My first thought upon reaching the Pig Barn was, “Oh good!  It smells like pigs!”  I was so happy to actually smell animal.  We went into another education room full of interactive computer programs.  The kids had a blast playing with stuff.  The tour began with us going through a simulated shower room.  The employees here must leave their street clothes behind, shower and change into uniforms, and then they are allowed to go to work.  Apparently these pigs do not have enough of an immune system left to ward off even the common cold.

On our way to the Farrowing wing, we passed diagrams that show moms and babies of all species and their average weight.  In the Farrowing Wing we saw room after room with huge momma pigs (generally known as sows) in tiny cages.  These were some seriously big pigs, but the cages were so small all the could do is stand up and eat or lay down. No room to move around.  No where to walk around.  Just eat, have babies, and feed babies.  Again, it was all about efficiency.  Get the mom as big as possible, artificially inseminate her for maximum number of piglets, and then confine her in a space so small she either eats or lets the little ones nurse.

There were a few other wings in this building, but by now I was nearly in tears and just needed to be left alone.  I walked around a bit trying not to see.  But everywhere was evidence that while this is efficient it is not kind.  it is not animal husbandry.  Mr.
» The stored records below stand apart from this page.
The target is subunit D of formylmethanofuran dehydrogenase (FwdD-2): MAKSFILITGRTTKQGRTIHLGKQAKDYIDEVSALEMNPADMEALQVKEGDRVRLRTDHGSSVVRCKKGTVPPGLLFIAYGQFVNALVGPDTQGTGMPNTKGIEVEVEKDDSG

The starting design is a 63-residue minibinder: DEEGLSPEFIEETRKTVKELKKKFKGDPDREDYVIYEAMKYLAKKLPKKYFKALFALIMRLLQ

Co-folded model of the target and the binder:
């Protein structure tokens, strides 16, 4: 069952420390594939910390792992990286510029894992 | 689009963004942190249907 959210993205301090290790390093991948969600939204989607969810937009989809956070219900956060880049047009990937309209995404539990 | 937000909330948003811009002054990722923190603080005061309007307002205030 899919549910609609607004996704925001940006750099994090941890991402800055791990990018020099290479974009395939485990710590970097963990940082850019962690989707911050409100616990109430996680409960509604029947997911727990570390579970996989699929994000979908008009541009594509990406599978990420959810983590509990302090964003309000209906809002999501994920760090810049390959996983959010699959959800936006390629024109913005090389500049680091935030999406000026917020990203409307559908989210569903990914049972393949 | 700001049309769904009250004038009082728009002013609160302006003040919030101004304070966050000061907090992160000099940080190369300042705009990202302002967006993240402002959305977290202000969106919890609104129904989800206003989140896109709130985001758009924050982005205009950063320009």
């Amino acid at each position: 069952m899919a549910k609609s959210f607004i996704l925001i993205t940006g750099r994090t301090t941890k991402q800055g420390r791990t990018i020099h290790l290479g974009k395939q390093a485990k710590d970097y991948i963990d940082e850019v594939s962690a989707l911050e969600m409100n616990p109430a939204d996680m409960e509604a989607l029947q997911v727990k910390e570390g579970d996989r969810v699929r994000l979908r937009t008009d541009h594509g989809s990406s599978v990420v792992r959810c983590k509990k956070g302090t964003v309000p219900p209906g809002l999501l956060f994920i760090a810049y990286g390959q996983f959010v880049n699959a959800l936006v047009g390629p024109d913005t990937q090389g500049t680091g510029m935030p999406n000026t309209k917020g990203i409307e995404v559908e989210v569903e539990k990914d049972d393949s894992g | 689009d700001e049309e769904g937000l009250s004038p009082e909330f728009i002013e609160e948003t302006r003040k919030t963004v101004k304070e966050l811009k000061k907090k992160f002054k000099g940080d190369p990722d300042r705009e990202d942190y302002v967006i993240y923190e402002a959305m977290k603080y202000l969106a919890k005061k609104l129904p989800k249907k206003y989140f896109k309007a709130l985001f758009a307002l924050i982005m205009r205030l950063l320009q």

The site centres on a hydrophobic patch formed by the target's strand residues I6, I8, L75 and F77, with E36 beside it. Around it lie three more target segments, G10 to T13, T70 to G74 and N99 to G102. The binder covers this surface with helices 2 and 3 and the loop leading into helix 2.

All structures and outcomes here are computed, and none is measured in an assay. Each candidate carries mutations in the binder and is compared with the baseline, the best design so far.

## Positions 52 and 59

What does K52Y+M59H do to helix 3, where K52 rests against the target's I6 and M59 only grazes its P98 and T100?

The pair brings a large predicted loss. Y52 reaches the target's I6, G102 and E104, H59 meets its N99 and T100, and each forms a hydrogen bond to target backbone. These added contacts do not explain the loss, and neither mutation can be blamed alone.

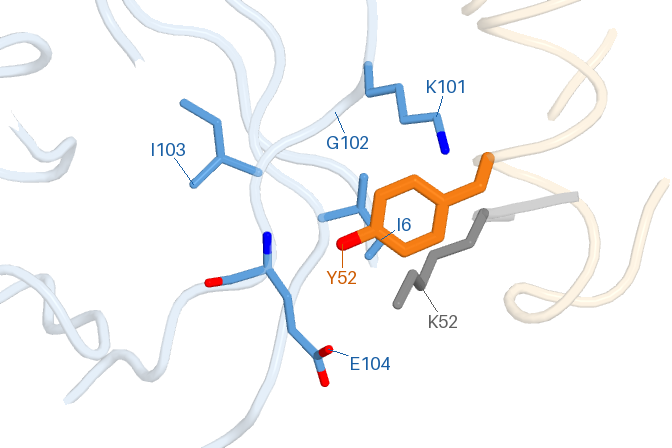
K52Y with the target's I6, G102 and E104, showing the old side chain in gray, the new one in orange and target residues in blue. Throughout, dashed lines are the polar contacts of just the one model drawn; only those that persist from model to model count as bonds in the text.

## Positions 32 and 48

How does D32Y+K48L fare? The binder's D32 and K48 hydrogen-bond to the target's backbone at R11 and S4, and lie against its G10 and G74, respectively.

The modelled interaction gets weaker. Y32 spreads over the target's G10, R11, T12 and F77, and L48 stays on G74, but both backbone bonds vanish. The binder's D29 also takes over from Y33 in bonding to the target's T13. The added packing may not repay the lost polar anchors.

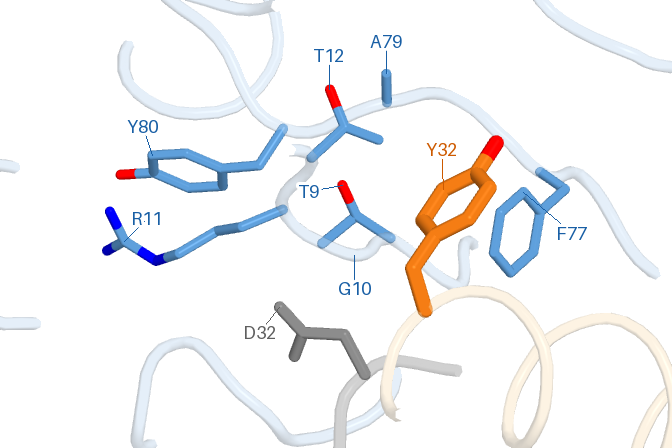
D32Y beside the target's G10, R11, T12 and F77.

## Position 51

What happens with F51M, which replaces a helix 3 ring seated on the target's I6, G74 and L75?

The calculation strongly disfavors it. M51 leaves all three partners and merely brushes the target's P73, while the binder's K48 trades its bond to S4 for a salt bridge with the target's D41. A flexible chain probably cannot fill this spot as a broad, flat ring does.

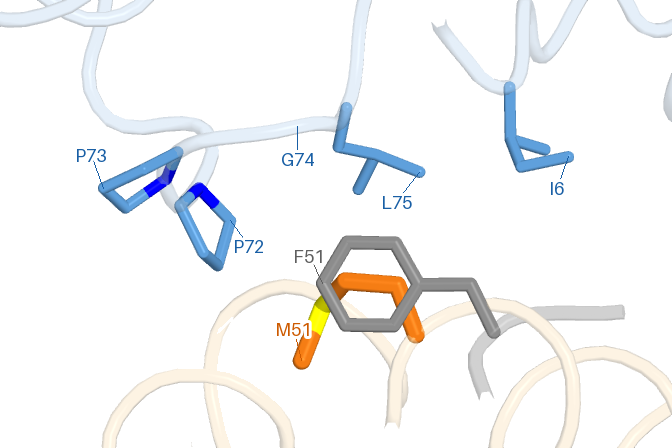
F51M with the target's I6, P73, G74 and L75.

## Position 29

Rogers (who I consider a paragon of morality) would be horrified.  It is something that rots away at the soul of those with eyes to see.  At no time did any of these animals do anything that resembled the life they were born to lead.  The glory of creation was being treated as a machine.

I worry about the children who think this is what a farm is.  I worry about the children who will grow up and think this is how is done or how it is best done.

I know in my heart that we can feed this world without resorting to cruelty and what borders on torture.

We just need to stop endorsing this type of farming.  We need to vote with our fork.  We need to undeterred by the harshness of the system.

I took a few weeks to really think about what I saw, to process my emotions, and came to the conclusion that I am profoundly saddened and sickened by what I saw.  I’ve never been much of a meat eater.  I mostly stick with chicken and fish.  This trip has clarified my position for me.  I will not eat any commercially raised beef, pork or dairy again.  Ever.  If I am tempted, I will recall the images of that day.  It won’t be hard.  It still haunts me.